蔺沧溟与迦蓝默契的对视一眼,朝雷霆点了点头,“知道了,你先下去吧。”
“你怎么看?”在雷霆离开后,迦蓝突然站起身走到蔺沧溟面前,自顾自的倒了杯茶,自己面前的茶盏在刚刚的怒火中化为了碎片,如今说了半天,早已口干舌燥。
“他葫芦里卖的是什么药?难不成还真想借此机会给自己冲喜不成?可也不能搬起石头砸自己的脚吧?怎么说也是一国之君,这样言而无信,今后还有何脸面面对文武百官、黎明百姓?他到底知不知道自己在做什么?”蔺沧溟难掩自己的愤怒,黑眸之间流转着清冷的光芒。

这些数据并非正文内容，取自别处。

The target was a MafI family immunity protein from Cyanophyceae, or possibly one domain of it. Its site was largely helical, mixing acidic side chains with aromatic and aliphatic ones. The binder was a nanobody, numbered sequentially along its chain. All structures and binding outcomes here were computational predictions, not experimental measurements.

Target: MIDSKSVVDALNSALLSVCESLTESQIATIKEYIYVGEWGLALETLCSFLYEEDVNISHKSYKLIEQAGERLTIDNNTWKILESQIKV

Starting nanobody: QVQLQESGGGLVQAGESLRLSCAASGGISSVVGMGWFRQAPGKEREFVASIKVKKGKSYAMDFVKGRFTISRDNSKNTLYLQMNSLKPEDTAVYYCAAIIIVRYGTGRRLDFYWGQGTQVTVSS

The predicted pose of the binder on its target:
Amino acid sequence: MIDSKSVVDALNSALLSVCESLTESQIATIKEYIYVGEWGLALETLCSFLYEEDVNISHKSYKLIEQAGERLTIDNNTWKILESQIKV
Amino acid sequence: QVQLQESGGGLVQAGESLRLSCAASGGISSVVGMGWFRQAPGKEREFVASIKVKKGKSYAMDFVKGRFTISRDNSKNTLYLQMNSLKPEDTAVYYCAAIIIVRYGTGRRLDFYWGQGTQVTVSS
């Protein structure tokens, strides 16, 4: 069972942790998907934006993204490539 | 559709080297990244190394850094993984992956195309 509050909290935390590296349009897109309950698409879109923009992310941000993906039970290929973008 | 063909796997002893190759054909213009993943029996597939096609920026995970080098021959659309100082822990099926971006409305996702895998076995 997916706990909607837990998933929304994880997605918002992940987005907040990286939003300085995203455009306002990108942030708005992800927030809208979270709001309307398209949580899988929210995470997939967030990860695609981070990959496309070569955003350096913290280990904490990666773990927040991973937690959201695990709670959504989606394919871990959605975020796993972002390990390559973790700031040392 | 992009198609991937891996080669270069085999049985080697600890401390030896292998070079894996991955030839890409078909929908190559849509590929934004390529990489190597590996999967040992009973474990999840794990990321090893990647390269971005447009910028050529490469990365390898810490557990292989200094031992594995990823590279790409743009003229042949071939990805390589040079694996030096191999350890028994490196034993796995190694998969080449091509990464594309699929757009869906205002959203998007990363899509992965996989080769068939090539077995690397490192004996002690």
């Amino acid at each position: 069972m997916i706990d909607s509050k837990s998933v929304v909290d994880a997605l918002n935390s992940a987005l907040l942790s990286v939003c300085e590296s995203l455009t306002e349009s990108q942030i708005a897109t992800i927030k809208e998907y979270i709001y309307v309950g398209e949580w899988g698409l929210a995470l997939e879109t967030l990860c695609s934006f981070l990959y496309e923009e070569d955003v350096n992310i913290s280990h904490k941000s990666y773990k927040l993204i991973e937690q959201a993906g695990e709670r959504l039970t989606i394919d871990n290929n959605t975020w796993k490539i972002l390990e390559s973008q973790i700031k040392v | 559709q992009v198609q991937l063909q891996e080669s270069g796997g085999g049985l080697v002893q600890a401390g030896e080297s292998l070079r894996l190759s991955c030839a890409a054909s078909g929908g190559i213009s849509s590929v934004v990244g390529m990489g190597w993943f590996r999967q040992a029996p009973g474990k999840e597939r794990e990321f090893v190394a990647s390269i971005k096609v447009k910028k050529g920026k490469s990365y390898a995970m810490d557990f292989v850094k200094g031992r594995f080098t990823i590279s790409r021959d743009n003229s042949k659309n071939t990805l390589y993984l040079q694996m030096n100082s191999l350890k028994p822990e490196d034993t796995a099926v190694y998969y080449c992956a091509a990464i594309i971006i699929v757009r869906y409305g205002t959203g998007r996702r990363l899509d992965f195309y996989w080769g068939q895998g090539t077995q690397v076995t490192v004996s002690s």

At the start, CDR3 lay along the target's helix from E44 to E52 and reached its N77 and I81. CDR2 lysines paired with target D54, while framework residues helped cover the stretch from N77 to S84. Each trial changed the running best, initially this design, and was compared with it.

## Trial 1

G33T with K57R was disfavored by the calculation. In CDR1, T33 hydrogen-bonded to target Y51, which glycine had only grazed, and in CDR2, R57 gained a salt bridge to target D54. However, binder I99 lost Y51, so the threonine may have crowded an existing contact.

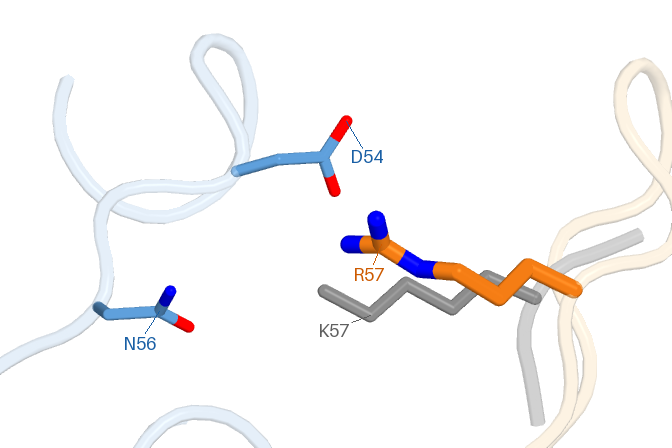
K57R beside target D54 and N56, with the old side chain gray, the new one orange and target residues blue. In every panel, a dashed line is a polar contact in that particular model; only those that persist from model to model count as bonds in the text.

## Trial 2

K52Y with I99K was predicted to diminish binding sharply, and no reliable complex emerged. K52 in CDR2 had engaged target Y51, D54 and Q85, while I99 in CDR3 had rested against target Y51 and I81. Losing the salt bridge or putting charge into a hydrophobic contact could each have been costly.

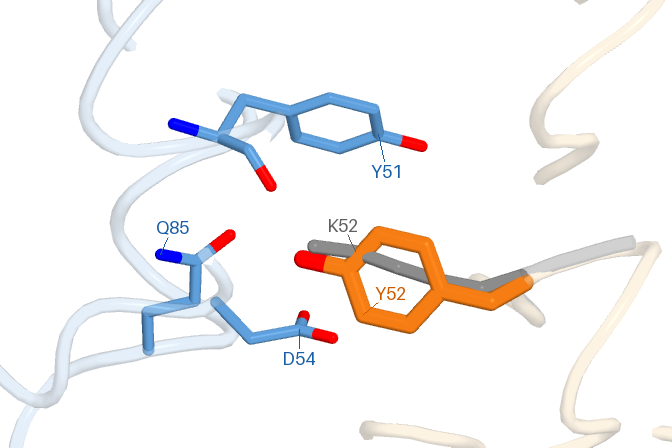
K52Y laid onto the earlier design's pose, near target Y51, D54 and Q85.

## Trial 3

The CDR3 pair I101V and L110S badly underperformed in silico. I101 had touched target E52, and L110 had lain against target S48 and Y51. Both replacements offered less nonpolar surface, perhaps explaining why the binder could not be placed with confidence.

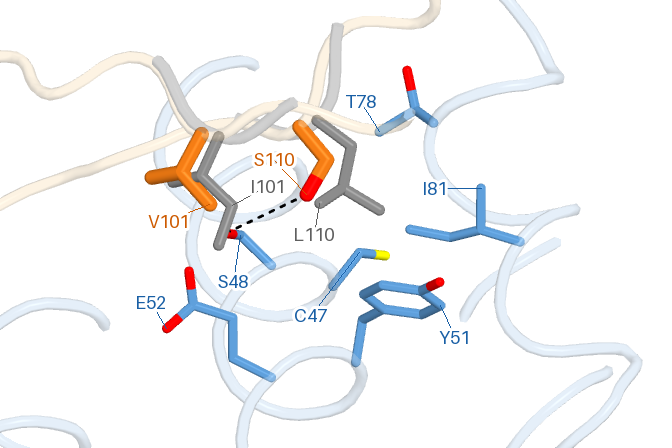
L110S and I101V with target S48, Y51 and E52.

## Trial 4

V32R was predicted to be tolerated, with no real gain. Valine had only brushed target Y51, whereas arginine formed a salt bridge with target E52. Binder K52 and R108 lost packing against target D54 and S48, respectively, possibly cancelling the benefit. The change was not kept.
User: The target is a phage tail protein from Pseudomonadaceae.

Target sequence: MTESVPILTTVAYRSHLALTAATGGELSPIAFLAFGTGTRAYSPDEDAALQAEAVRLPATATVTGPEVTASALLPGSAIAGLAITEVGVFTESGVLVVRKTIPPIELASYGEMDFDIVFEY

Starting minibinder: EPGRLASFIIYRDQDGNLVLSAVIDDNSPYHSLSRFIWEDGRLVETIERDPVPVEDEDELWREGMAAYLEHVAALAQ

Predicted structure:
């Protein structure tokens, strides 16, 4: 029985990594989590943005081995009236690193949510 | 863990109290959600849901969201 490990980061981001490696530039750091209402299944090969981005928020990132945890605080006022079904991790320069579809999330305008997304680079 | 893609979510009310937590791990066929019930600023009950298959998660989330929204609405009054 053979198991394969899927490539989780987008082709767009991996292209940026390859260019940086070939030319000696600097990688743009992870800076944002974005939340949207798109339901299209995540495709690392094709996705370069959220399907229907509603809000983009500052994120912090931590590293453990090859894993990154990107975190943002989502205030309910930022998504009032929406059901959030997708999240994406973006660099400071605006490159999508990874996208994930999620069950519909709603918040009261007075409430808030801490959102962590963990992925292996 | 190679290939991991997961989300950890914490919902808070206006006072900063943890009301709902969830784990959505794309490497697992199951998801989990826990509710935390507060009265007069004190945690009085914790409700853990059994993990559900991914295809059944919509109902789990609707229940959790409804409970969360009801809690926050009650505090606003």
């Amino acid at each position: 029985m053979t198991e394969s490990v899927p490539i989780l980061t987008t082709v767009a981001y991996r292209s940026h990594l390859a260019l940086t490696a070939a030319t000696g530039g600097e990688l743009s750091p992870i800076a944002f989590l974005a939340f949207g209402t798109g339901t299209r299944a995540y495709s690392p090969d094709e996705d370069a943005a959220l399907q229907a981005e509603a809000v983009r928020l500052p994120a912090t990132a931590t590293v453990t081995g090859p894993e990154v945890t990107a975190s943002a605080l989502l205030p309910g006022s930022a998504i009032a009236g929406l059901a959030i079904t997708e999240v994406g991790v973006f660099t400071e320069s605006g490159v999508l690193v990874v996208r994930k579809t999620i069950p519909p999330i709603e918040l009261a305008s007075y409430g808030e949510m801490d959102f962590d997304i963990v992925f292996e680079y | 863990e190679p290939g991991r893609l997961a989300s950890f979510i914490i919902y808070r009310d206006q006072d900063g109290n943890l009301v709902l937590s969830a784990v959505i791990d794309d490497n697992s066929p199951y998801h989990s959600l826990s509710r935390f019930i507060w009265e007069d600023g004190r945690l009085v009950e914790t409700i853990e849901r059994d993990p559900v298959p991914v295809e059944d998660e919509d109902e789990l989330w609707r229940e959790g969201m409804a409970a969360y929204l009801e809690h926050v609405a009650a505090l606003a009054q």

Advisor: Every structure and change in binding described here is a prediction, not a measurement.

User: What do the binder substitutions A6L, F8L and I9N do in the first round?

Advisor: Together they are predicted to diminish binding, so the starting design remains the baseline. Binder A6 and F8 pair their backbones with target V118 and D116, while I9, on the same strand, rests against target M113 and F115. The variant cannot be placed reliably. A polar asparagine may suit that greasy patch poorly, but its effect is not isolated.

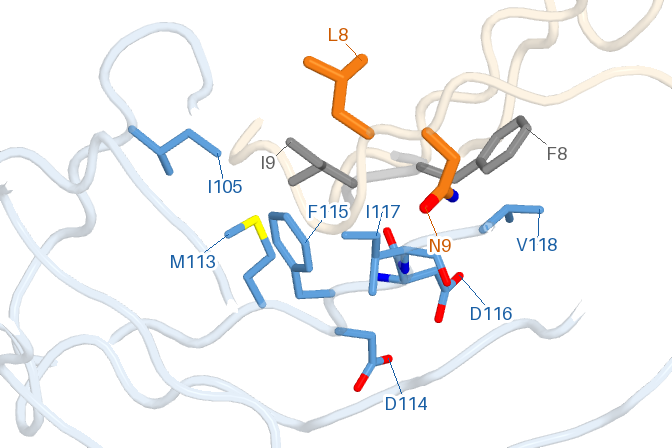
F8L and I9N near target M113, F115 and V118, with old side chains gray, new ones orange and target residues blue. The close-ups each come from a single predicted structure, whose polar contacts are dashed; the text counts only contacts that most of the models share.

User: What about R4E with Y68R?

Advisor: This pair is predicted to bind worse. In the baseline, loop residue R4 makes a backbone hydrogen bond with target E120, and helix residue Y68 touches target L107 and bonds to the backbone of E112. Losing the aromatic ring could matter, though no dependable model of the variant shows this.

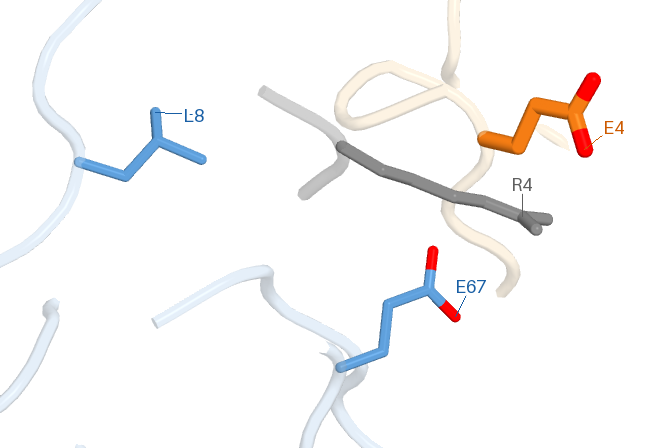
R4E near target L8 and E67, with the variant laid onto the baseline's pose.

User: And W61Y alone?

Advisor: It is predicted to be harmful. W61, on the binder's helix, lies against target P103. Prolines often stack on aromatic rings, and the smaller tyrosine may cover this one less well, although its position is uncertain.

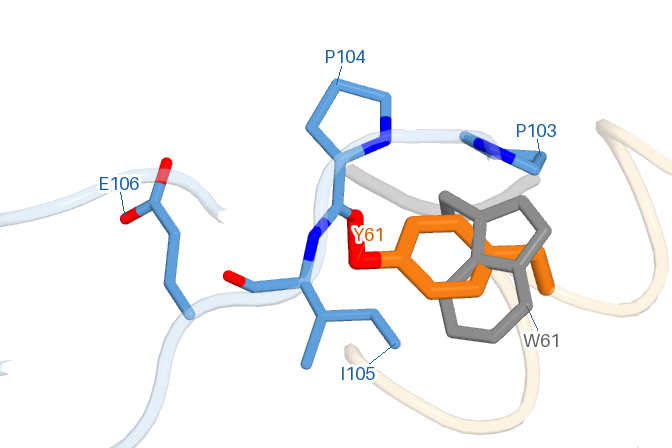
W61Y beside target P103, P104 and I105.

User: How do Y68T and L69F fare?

“他的神智倒没有发生异常,那么他做出的这个决定,应该有其存在的价值,相信明日早朝,答案自会告知,你也别生气,说起来,墨家这次不惜倾家荡产换来墨澜的‘冰清玉洁’,也不是没有原因,哦?”
蔺沧溟猛地站起身来,脸色阴沉的可怕:“你是说,他们早有准备?”
迦蓝摩挲着下巴,若有所思的道:“想来应该是,不然,怎会为了一名贵妾,倾尽墨家所有财产?这不正常!”
蔺沧溟黑眸蓦地一沉,冷冷的看向前方:“这的确不正常,可也不能说明什么,起码蔺天琊能够醒来,已出乎所有人的意料,至于南启与临月抵达边界应该也不是这些人能够预料的到的,我觉得,最直接的原因应该是来自秦王那里,御书房里,他们究竟说了什么?”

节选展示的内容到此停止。